EXERCISE REQUIREMENTS:
Should the word "molecular" occur in a line of the records, copy that line.

BEGIN

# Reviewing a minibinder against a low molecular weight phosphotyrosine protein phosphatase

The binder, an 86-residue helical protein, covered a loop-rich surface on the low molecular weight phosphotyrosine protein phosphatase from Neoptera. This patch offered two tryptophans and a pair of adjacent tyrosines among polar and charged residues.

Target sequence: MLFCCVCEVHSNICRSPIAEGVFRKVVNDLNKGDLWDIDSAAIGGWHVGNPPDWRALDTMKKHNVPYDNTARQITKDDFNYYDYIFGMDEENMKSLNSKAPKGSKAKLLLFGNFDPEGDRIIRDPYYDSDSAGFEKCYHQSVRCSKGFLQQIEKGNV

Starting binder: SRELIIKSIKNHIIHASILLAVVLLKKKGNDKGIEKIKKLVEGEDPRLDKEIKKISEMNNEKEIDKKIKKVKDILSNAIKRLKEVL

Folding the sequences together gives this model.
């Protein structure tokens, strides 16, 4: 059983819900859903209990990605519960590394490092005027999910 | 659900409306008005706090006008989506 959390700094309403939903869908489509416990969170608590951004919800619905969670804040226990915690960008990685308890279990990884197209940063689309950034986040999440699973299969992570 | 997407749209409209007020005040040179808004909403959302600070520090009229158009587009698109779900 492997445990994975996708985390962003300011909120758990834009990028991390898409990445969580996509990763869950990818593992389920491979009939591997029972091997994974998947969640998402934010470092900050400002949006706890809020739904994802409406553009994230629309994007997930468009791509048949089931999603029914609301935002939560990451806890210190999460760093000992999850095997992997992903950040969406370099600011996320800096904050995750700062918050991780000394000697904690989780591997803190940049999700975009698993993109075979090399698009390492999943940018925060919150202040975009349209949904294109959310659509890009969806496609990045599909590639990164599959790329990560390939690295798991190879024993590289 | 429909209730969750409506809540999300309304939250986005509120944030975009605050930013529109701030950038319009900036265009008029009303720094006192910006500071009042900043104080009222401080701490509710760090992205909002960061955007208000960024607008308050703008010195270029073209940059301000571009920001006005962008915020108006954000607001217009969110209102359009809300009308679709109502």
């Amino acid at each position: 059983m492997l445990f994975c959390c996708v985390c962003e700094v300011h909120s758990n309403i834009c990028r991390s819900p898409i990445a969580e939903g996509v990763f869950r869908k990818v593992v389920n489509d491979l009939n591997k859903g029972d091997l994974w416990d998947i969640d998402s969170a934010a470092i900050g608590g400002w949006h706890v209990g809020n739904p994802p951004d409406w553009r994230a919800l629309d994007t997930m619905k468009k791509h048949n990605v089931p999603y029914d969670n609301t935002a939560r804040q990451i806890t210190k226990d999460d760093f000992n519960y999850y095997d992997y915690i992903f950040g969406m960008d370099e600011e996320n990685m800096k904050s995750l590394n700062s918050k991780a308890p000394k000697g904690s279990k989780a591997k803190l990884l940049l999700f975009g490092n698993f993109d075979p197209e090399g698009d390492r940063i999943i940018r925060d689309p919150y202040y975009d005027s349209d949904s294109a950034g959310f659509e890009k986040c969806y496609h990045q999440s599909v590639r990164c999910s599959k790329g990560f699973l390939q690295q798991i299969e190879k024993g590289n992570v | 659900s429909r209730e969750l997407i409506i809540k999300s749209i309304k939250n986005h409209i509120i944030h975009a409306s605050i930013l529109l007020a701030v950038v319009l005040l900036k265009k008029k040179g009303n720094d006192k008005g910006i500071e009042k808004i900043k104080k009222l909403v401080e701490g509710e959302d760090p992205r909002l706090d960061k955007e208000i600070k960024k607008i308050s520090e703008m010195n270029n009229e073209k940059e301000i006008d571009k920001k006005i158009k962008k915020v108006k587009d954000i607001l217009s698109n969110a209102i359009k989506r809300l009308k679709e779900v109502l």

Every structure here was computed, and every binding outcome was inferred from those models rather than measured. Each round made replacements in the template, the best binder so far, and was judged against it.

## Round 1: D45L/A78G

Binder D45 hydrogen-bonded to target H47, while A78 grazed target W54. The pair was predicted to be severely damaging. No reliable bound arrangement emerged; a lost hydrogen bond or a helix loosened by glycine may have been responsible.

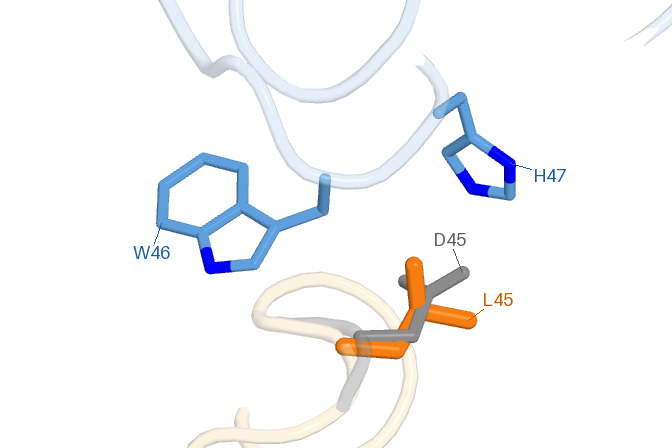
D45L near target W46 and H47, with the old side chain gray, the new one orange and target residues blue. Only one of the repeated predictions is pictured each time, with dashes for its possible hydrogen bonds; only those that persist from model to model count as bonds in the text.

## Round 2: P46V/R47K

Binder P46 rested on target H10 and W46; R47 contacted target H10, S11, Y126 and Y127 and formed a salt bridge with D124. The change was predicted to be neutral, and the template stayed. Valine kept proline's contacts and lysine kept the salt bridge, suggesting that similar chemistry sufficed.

END

PROBLEM SOLUTION:
# Reviewing a minibinder against a low molecular weight phosphotyrosine protein phosphatase
The binder, an 86-residue helical protein, covered a loop-rich surface on the low molecular weight phosphotyrosine protein phosphatase from Neoptera. This patch offered two tryptophans and a pair of adjacent tyrosines among polar and charged residues.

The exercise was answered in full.